El hombre se acuclilló al lado del fallecido y se dispuso a darle la vuelta. Los tres dieron un respingo al unísono e instintivamente se llevaron la mano derecha a la boca. ¿Dónde está el rostro?, parecían preguntarse mientras se miraban perplejos. “Esto no tiene sentido”, dijo con un hilo de voz el forense. “¿Cómo han podido arrancarle la cara de esa manera?”, preguntó el fotógrafo con el semblante lívido. “En mis veinte años de servicio jamás había visto algo así”, aseguró el comisario.
La puerta no estaba forzada y cada objeto de la casa permanecía en su sitio. Sobre el sofá unas revistas de moda de los años cincuenta y unos retazos de tela de algodón de varios colores miraban con desdén a los intrusos.
Unos leves toques sobresaltaron a los tres hombres que no dejaban de analizar el cadáver buscando una respuesta plausible. Dos fornidos operarios de la funeraria Suárez e Hijos irrumpieron en el salón y se dispusieron a colocar el cuerpo dentro de una bolsa de plástico. Al levantarlo se miraron asombrados pues fue como alzar una pluma de gallina.
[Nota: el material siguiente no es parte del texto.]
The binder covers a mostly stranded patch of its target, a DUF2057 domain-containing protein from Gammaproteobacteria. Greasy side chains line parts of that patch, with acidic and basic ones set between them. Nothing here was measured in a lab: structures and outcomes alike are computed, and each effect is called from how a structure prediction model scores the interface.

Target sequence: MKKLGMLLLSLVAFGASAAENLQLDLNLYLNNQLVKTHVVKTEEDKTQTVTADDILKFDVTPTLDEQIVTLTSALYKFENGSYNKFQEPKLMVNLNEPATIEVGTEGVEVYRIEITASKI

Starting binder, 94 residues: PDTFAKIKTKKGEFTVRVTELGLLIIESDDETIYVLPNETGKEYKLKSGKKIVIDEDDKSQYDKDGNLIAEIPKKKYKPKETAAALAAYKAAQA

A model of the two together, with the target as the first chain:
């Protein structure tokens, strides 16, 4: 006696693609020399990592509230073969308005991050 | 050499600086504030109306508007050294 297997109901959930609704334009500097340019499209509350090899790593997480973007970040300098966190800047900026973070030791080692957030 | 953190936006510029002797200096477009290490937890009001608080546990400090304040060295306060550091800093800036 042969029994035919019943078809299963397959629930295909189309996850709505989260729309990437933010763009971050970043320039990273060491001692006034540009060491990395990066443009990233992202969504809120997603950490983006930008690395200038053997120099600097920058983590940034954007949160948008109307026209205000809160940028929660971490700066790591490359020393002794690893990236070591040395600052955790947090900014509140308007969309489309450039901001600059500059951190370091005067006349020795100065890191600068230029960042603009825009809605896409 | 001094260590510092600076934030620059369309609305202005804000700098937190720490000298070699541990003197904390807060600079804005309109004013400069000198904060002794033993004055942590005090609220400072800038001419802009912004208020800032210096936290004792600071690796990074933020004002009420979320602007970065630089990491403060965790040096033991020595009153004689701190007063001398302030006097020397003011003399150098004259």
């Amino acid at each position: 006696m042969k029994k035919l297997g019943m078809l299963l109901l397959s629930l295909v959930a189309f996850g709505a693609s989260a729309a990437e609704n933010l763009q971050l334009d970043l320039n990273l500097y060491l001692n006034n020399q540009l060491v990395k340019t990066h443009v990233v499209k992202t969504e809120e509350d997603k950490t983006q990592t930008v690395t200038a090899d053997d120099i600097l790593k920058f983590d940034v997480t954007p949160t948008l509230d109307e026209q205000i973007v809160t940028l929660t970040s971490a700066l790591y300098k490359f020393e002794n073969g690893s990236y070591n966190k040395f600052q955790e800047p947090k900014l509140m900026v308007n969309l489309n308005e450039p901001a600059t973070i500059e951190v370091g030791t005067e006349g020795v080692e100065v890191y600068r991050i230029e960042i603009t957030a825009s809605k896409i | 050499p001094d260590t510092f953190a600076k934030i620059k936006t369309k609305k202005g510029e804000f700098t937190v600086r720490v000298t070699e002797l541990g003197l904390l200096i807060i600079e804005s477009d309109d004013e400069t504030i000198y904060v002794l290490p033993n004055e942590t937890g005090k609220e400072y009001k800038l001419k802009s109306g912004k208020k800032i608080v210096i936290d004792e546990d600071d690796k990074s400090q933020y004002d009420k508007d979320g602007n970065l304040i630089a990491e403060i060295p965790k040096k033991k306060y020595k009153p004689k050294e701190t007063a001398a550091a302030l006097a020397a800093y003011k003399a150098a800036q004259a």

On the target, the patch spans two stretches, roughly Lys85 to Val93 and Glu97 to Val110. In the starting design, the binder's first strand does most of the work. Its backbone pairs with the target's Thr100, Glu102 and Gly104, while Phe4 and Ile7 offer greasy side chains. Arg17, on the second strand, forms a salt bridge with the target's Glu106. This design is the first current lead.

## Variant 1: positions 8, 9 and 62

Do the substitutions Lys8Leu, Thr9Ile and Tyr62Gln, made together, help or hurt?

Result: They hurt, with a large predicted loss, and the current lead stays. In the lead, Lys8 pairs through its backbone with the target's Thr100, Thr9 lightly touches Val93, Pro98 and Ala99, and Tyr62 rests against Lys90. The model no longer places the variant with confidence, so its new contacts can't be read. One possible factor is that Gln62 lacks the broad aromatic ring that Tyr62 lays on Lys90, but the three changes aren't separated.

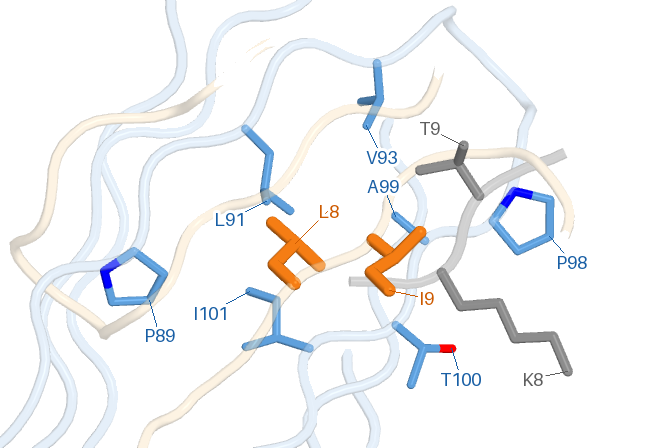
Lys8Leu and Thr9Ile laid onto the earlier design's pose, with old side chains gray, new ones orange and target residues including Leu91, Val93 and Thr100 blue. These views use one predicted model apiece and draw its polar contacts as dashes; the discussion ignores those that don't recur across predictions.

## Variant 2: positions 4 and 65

Dicen que el fotógrafo fue el último en salir. Desde el umbral de la puerta echó una última ojeada a la habitación. Una extraña escultura colocada sobre la estantería lo observaba con sus ojos de vidrio. Le pareció que por la boca entreabierta se asomaban unos grandes colmillos manchados de rojo. Parpadeó nerviosamente y estuvo a punto de decir algo, pero pensó que ya tenía suficiente con lo que había visto. Lo mejor era marcharse cuanto antes de aquel lugar que le ponía los pelos de punta. Al escuchar el portazo, el gato de tres patas dio un salto y fue a acurrucarse en el sofá, encima de los retales.
Creo que otra vez sufriré mal de estómago. Menos mal que tengo Flatoril a mano. No quiero volver a escuchar las quejas de mi compañero de habitáculo. Espero mantener a raya mi jaqueca crónica para contarles un nuevo relato que seguro pondrá los pelos de punta al mismísimo Edgar Allan Poe.